С трудом настраиваю себя на нужную волну,
оставляю машину на стоянке и прогоняю откровенно плохое настроение. Открывая
дверь в ресторан, натягиваю профессиональную улыбку, отточенную годами, и делаю
твердый уверенный шаг в новый трудовой день.
— Новенькие уже переодеваются, — Игорь
протягивает кружку с капучино, когда я появляюсь в зале уже в форме.
— Отлично!
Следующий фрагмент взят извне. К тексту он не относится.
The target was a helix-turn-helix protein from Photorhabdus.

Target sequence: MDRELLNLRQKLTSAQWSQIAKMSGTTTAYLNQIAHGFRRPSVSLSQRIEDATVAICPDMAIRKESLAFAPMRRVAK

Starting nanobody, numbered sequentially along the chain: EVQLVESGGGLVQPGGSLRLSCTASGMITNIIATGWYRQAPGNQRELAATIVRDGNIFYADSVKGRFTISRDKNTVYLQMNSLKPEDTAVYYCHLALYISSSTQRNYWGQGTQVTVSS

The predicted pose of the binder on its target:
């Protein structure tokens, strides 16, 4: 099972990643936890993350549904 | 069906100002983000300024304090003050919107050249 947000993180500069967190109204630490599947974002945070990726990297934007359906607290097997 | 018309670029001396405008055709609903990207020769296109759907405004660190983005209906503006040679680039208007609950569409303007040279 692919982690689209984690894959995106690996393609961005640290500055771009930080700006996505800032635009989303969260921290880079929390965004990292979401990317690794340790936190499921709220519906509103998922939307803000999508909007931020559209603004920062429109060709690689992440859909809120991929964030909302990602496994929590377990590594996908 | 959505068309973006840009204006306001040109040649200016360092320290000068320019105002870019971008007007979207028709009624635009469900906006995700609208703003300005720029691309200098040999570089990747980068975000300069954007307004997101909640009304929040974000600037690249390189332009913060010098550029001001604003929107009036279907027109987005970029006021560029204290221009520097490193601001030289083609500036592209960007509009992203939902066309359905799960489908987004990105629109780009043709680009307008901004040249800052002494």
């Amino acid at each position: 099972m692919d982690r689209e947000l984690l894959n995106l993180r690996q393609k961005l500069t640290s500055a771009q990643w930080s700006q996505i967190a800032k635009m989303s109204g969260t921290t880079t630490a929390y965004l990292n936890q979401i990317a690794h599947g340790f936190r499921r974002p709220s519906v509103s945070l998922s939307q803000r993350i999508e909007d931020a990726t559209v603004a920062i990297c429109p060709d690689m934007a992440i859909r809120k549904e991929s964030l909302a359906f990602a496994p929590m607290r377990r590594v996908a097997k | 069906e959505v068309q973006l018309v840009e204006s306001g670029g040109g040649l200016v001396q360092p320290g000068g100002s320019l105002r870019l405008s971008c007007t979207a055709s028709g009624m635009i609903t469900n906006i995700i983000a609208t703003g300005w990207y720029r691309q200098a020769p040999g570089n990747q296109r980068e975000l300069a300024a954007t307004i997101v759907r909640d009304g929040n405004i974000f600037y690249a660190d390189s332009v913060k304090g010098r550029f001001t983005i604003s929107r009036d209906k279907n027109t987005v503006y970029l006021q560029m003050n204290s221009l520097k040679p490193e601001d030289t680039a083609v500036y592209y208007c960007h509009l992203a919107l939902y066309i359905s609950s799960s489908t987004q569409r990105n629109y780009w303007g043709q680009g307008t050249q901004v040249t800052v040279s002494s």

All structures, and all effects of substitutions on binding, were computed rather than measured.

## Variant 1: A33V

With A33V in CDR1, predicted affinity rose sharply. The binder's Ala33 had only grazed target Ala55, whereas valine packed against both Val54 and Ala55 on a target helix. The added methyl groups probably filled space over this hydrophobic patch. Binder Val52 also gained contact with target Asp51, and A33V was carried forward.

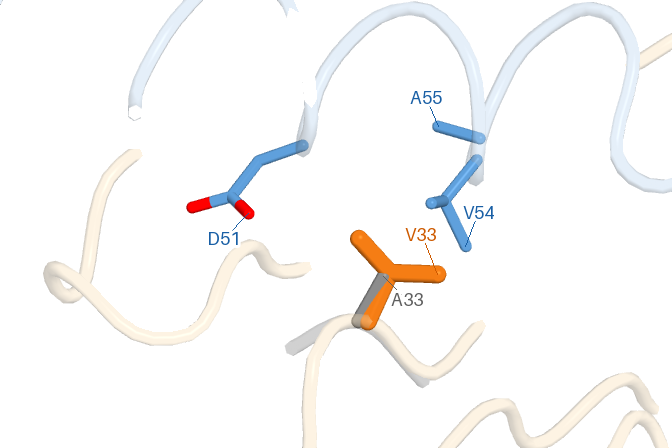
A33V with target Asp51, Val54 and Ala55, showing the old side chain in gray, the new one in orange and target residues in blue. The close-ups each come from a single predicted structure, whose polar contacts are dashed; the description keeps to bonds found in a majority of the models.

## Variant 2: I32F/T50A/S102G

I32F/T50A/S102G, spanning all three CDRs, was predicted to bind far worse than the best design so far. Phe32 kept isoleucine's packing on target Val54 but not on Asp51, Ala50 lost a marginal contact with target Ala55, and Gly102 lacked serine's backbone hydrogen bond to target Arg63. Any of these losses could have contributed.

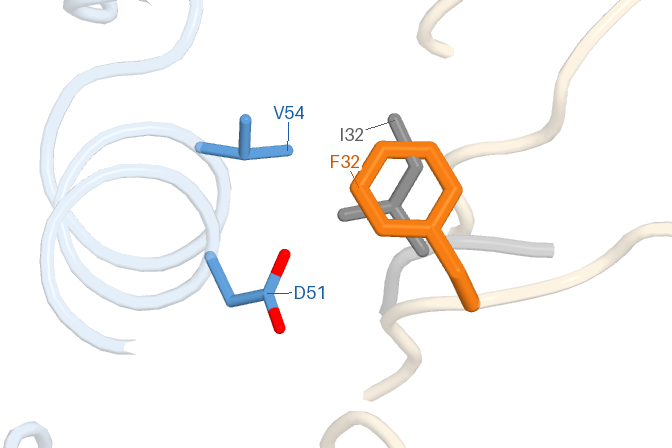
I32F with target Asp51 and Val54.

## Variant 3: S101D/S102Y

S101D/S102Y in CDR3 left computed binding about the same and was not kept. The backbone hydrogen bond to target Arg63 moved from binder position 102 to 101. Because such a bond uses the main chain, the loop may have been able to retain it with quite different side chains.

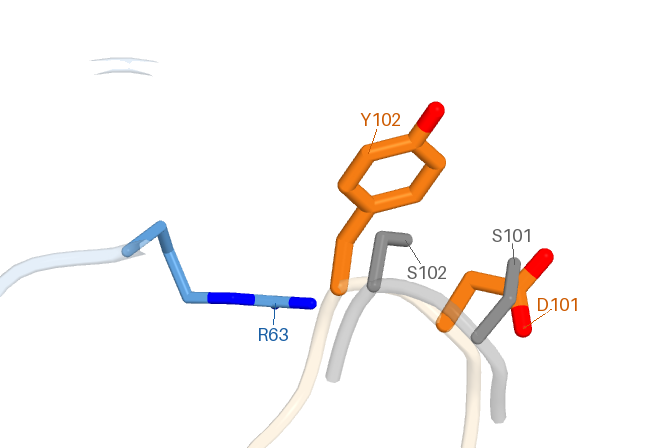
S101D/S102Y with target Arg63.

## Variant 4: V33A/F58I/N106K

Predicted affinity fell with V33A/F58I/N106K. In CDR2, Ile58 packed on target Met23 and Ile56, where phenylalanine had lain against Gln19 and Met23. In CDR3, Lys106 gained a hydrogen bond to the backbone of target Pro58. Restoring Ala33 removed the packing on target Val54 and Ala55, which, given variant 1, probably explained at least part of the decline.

Сейчас взбодрюсь и в бой! — делаю
глоток восхитительного напитка богов, ниспосланный таким соням, как я.
— Ты
сегодня после работы как, занята? Составишь мне компанию в паб?
— Все не можешь пережить расставание с Ниной?
Да помиритесь вы еще, забей.
— Короче, не составишь. Я понял тебя, —
обреченно вздыхает мой друг и коллега. — Кстати, сегодня Альберт Игнатьевич
заедет.
— Вернулся? Уже? — я удивленно смотрю на Игоря,
потому что мой босс не планировал прилететь в столицу в ближайший месяц, а то и
два. — А почему он мне не позвонил? Даже обидно как-то.
— Наверное, это моя вина, — он расплывается в
улыбке. — Я сказал, что у тебя сегодня стажеры, и до шести часов ты проторчишь
здесь.
— Аа-ах ты, негодник! — не могу не
отреагировать на довольную моську красивого мужчины.